Comparative analysis of the antiglioblastoma activity of adenosine A2A receptor and CK1δ blockers

Abstract

Glioblastoma multiforme (GBM), a multifactorial deadliest cancer with constrained clinical efficacy due to heterogeneity, drug resistance, side effects of the chemotherapeutic drug, necessitating the development of novel cancer therapeutics. The adenosine A_2A receptor targeted binding of antagonist leads to regulation of downstream effectors, mediating the phosphorylation of Casein kinase 1δ kinase domain (CK1δ) in cancers. Here, we performed a comparative investigation of Food and Drug Administration (FDA) approved drugs, istradefylline and riluzole inhibiting adenosine A_2A receptor and CK1δ isoform in GBM cell growth. Molecular interaction of riluzole with CK1δ isoform and istradefylline with adenosine A_2A receptor was identified through molecular docking and dynamic simulations.

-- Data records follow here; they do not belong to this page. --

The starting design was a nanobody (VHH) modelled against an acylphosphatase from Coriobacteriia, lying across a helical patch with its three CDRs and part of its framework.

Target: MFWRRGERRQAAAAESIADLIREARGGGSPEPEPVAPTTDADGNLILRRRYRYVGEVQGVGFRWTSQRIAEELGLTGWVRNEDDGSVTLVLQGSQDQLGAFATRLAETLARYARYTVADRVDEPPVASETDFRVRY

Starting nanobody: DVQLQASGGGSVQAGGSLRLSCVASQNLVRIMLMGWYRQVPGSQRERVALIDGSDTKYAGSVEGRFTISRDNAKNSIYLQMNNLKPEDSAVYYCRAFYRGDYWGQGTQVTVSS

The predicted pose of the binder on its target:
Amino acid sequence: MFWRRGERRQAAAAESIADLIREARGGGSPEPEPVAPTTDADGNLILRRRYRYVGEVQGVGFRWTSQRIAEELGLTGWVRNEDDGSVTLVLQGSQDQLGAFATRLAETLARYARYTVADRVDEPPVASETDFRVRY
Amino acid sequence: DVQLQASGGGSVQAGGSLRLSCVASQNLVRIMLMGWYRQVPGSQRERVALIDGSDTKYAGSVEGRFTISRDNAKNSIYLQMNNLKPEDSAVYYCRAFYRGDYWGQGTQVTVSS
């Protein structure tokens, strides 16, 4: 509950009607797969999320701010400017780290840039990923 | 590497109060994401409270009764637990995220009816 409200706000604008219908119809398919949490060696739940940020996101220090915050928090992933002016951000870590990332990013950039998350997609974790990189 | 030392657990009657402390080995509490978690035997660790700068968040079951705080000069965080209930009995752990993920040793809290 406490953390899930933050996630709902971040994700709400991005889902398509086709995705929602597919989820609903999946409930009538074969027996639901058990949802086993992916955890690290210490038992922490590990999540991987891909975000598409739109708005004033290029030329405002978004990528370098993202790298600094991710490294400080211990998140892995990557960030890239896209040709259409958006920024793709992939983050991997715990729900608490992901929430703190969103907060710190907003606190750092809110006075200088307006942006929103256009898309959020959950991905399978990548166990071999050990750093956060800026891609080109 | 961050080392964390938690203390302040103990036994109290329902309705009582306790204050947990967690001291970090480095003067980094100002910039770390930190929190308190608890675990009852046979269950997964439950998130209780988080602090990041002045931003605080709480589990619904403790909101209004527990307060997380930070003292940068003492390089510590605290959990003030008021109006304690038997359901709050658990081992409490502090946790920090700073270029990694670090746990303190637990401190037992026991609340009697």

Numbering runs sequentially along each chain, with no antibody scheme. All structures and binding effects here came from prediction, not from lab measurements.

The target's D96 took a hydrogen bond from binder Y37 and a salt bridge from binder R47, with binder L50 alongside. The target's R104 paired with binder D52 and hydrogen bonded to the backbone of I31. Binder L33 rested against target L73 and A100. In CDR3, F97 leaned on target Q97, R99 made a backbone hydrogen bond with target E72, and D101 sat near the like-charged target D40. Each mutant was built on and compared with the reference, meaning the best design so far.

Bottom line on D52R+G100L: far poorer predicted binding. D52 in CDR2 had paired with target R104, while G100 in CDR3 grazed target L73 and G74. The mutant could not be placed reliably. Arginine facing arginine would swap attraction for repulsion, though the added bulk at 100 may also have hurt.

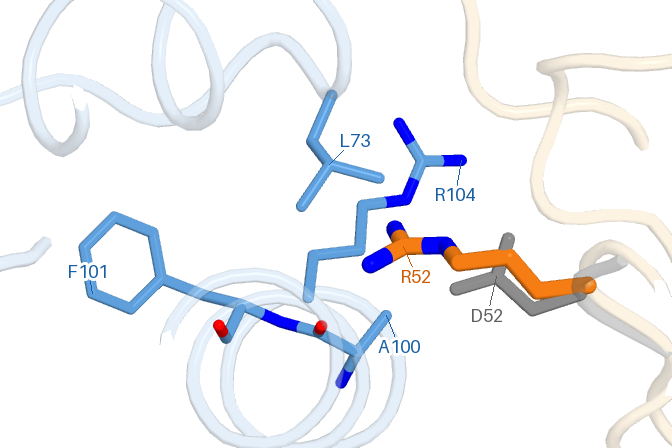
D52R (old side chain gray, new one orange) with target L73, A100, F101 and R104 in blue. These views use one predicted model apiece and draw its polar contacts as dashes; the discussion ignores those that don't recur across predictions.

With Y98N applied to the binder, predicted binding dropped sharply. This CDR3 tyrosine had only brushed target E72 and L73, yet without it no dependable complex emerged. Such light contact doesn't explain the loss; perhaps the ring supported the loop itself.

The potential of these two FDA approved drugs in inhibiting GBM cell growth was investigated through various in-vitro analysis including dose-dependent dynamic assay, cell cycle assay, apoptosis assay by flow cytometry. Further the effect of these drugs on spheroid cell growth and cell size was measured. In silico analyses demonstrated that riluzole binds strongly to CK1δ isoform with a binding energy of -9.02 kcal/mol, whereas istradefylline binds to adenosine A_2A receptor with -9.88 kcal/mol. In vitro evaluation revealed that riluzole increased cell growth inhibition by 24 % in LN229 cells and 36 % in SNB19 cells than istradefylline. Riluzole arrested the cell cycle at S phase in both cell lines, whereas istradefylline arrest was cell line specific. Three-dimensional (3D) spheroid model of 1321N1 GBM cells further demonstrated that riluzole inhibits ∼50 % higher cell growth inhibition than istradefylline with effective reduction in spheroid volume and size. Overall, our analysis revealed that blocking of adenosine A_2A receptor downstream signaling pathway protein CK1δ with its inhibitor, riluzole, showed higher anti-GBM effect than its upstream signaling blocker, istradefylline. Thus, blocking adenosine A_2A receptor downstream effector signaling protein through its antagonist and blocking its effector protein CK1δ could provide an opportunity to develop targeted therapy for GBM.

Keywords: 3D spheroids; Adenosine A2A receptor; Casein kinase 1δ kinase domain; Cell death; In silico.